三個藥盒遞了過去,畢成抿了抿嘴角,想問他姐咋樣了,不知道爲啥,心裏明明關心,但是嘴上還是沒問出來,愣是給憋了回去,沉默了幾秒鍾後說道:
“你讓她吃上這藥。楚大哥買的。還有,那什麽我明天得去給楚大哥收拾屋子去,他過幾天出院,讓我去給擦車擦屋去。你們去給送飯吧,楚大哥他奶奶摔個跟頭,沒人顧的上他!”
說到這,畢成一頓,他想着跟他姐坐一桌上吃飯啥的就鬧心,又加了一句:
“我明早有早課,晚上也不回來。

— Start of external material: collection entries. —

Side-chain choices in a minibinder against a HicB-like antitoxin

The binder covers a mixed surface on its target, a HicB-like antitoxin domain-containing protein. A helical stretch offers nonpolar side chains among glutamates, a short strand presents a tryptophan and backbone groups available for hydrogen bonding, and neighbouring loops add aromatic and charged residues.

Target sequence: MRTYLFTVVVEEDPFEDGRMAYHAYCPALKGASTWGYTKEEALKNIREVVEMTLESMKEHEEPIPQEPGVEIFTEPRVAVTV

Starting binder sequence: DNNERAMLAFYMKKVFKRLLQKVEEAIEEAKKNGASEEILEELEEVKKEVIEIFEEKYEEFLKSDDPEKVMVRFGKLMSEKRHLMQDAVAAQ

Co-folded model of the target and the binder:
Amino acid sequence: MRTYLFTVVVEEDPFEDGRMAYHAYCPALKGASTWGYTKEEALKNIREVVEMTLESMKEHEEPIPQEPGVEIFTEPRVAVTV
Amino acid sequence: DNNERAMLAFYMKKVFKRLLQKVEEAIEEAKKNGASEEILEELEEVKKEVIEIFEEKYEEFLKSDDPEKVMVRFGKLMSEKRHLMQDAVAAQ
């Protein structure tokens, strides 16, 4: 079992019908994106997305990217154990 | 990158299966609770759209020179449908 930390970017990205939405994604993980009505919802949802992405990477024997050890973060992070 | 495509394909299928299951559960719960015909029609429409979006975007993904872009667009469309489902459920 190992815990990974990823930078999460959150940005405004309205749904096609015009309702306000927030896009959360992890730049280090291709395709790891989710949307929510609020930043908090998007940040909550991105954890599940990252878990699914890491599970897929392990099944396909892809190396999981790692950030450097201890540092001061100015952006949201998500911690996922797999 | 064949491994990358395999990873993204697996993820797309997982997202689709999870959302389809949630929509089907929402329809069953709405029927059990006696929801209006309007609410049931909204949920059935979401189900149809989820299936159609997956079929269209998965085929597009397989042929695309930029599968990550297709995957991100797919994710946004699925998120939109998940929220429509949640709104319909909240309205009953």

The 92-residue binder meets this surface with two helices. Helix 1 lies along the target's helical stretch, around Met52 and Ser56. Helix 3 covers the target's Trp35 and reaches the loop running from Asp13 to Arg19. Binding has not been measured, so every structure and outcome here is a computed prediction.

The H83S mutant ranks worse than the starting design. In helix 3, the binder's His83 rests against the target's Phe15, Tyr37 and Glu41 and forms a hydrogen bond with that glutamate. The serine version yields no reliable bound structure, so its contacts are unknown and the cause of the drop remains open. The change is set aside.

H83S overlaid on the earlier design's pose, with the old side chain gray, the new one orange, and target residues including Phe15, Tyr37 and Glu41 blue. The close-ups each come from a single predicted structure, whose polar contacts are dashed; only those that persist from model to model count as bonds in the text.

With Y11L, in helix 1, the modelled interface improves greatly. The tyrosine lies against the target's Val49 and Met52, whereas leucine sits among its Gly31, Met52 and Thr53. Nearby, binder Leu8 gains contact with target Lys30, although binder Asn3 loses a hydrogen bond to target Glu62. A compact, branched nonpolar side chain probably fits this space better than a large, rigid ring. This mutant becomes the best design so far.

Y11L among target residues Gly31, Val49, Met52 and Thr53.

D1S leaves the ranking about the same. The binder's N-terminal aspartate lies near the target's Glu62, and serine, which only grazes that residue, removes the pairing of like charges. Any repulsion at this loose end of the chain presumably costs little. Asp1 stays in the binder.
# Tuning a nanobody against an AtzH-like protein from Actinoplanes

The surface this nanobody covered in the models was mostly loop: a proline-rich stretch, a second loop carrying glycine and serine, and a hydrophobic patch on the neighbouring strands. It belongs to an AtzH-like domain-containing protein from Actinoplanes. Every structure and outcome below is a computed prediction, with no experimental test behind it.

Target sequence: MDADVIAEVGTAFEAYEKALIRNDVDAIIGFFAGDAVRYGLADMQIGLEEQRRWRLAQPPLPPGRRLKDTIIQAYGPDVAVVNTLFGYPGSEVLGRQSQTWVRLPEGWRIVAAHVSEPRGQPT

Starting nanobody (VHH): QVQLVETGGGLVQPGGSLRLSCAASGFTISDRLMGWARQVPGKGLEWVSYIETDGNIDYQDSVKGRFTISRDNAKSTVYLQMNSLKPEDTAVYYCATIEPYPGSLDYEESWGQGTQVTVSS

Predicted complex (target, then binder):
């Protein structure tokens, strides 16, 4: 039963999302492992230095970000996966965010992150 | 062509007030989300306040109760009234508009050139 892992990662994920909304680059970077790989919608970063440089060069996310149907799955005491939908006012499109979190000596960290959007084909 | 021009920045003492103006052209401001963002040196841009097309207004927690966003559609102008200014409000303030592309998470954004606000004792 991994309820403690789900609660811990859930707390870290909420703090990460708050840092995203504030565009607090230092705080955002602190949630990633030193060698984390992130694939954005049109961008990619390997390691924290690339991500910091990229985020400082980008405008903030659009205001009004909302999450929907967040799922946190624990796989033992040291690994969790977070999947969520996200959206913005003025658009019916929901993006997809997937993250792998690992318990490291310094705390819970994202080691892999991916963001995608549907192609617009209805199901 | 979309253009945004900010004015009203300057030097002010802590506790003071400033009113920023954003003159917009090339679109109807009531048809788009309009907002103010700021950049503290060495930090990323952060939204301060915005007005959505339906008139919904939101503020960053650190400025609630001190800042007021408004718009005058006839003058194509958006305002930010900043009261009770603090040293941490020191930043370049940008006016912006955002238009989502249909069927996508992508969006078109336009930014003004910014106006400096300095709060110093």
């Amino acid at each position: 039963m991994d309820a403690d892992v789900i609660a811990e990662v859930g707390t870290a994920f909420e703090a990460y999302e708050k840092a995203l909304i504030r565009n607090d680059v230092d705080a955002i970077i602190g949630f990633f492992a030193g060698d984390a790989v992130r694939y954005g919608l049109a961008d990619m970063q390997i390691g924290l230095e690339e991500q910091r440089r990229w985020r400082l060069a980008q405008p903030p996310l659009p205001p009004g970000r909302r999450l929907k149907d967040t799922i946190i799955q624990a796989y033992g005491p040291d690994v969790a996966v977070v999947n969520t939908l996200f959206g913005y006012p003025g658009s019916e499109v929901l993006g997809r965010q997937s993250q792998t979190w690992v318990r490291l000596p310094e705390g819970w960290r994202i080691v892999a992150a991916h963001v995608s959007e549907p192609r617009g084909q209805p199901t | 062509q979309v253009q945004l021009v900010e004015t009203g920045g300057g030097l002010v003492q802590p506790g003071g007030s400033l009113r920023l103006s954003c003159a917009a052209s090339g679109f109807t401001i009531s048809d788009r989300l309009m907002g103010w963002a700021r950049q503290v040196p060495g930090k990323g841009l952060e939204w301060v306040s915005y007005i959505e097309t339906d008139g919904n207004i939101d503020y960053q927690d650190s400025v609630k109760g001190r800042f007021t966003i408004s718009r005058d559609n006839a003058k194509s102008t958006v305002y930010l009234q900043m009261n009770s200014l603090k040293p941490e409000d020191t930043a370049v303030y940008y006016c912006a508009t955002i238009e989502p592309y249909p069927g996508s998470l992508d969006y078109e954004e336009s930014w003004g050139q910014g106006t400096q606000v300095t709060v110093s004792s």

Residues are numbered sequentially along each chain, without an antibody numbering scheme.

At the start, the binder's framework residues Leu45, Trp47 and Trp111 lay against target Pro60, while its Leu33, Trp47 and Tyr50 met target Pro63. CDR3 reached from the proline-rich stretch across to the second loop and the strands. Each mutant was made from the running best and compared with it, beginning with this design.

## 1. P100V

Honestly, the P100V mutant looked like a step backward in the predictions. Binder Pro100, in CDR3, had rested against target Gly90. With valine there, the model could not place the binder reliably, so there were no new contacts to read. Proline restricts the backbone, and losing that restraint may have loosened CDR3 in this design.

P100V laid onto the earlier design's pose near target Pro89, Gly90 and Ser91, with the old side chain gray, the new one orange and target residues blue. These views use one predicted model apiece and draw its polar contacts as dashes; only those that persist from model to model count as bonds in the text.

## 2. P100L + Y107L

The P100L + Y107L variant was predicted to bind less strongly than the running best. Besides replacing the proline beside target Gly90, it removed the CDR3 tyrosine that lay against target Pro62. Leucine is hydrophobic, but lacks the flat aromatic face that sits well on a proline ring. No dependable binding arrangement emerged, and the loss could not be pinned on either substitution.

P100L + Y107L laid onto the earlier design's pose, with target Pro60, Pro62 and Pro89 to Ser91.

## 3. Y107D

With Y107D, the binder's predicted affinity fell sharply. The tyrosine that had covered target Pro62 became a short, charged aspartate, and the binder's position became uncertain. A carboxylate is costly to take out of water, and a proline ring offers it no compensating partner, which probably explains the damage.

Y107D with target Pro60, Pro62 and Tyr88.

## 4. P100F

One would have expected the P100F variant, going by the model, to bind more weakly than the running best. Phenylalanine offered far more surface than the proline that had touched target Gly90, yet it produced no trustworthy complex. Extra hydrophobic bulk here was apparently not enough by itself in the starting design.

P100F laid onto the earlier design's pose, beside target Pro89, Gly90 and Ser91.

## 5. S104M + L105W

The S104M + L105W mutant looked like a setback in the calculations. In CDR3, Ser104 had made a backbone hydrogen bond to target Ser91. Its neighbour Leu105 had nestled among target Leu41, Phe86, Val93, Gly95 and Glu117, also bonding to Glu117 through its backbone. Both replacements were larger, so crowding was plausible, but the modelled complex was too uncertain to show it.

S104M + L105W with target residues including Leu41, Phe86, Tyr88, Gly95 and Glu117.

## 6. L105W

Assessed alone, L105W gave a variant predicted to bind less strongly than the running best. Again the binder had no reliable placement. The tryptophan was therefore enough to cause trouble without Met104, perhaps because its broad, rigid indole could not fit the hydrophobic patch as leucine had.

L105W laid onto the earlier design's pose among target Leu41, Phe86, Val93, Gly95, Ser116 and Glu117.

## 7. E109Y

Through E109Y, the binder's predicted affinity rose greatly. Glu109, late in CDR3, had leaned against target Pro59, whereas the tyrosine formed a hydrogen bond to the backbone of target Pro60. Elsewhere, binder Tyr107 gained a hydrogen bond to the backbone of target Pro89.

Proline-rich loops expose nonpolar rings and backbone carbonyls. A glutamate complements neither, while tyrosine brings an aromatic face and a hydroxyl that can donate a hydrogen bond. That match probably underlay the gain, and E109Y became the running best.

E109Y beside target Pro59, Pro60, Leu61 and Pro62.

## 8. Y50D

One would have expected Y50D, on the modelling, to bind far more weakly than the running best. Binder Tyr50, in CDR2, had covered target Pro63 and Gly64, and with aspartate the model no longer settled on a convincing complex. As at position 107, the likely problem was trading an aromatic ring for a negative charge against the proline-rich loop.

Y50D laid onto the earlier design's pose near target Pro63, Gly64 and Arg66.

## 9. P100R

”
梁笑笑對着畢成往屋走的背影揮了揮拳,真夠混的了!
連姐姐倆字都不叫了,你還能躲到天邊兒去啊?
你瞅瞅那副樣子,這也就是她看見了,這要讓畢月現在瞅着,非得被氣的再揮巴掌。
就跟地球離了他不轉了、誰該他欠他似的!
……
大清早的,哐哐哐的敲門聲響起,畢成早就沒了影子了,梁笑笑打開大門一瞧,穿着破棉襖大棉褲的趙大山,手裏拎着一堆肉和菜站在門外。
“月月好點兒沒啊?”
梁笑笑擡眼看着胡須來不及剃、上面還挂着一層哈氣霜的趙大山,心裏歎了口氣。
這人是好,可……滿心滿眼都是月月。
有些事兒,是撺掇、是使計策就能得手的嗎?
這一刻,梁笑笑的心裏忽然迷茫了,她咋有種預感沒用呢?
“好多了,就是咳嗽。大山哥,你要不要進來?”女孩兒笑眯眯地瞧着面前狼狽的男人。越狼狽、在女孩兒眼裏越出奇、越踏實。
趙大山腳動了動又站住了,他歎氣地一揮手:
“你接過去吧,我那店裏一堆事兒,俺娘鬧肚子呢,非得吃剩下的肉!算了,不說那些了,我那頭都是事兒,你接過去,我明天兒倒空再來瞅她。你們都不用去店裏了,能忙過來!”
蹬着自行車,趙大山在漫天大雪中消失。
早上四點去市場搶菜定第二天的肉,排隊買油買面,還要在這個忙碌的清晨,惦記着送點兒啥,哪怕見不到人呢。
圖啥?圖願意二字。
……
所謂愛情,唾手可得不值錢,曆盡艱難才珍貴。
有多少人,在這個過程中,執着着不該執着的人。
“月月,你得去啊?大成去給人收拾屋子去了。你不能讓我去吧?我都沒見過他,再說我這腿腳也不利索啊。”梁笑笑說服着畢月。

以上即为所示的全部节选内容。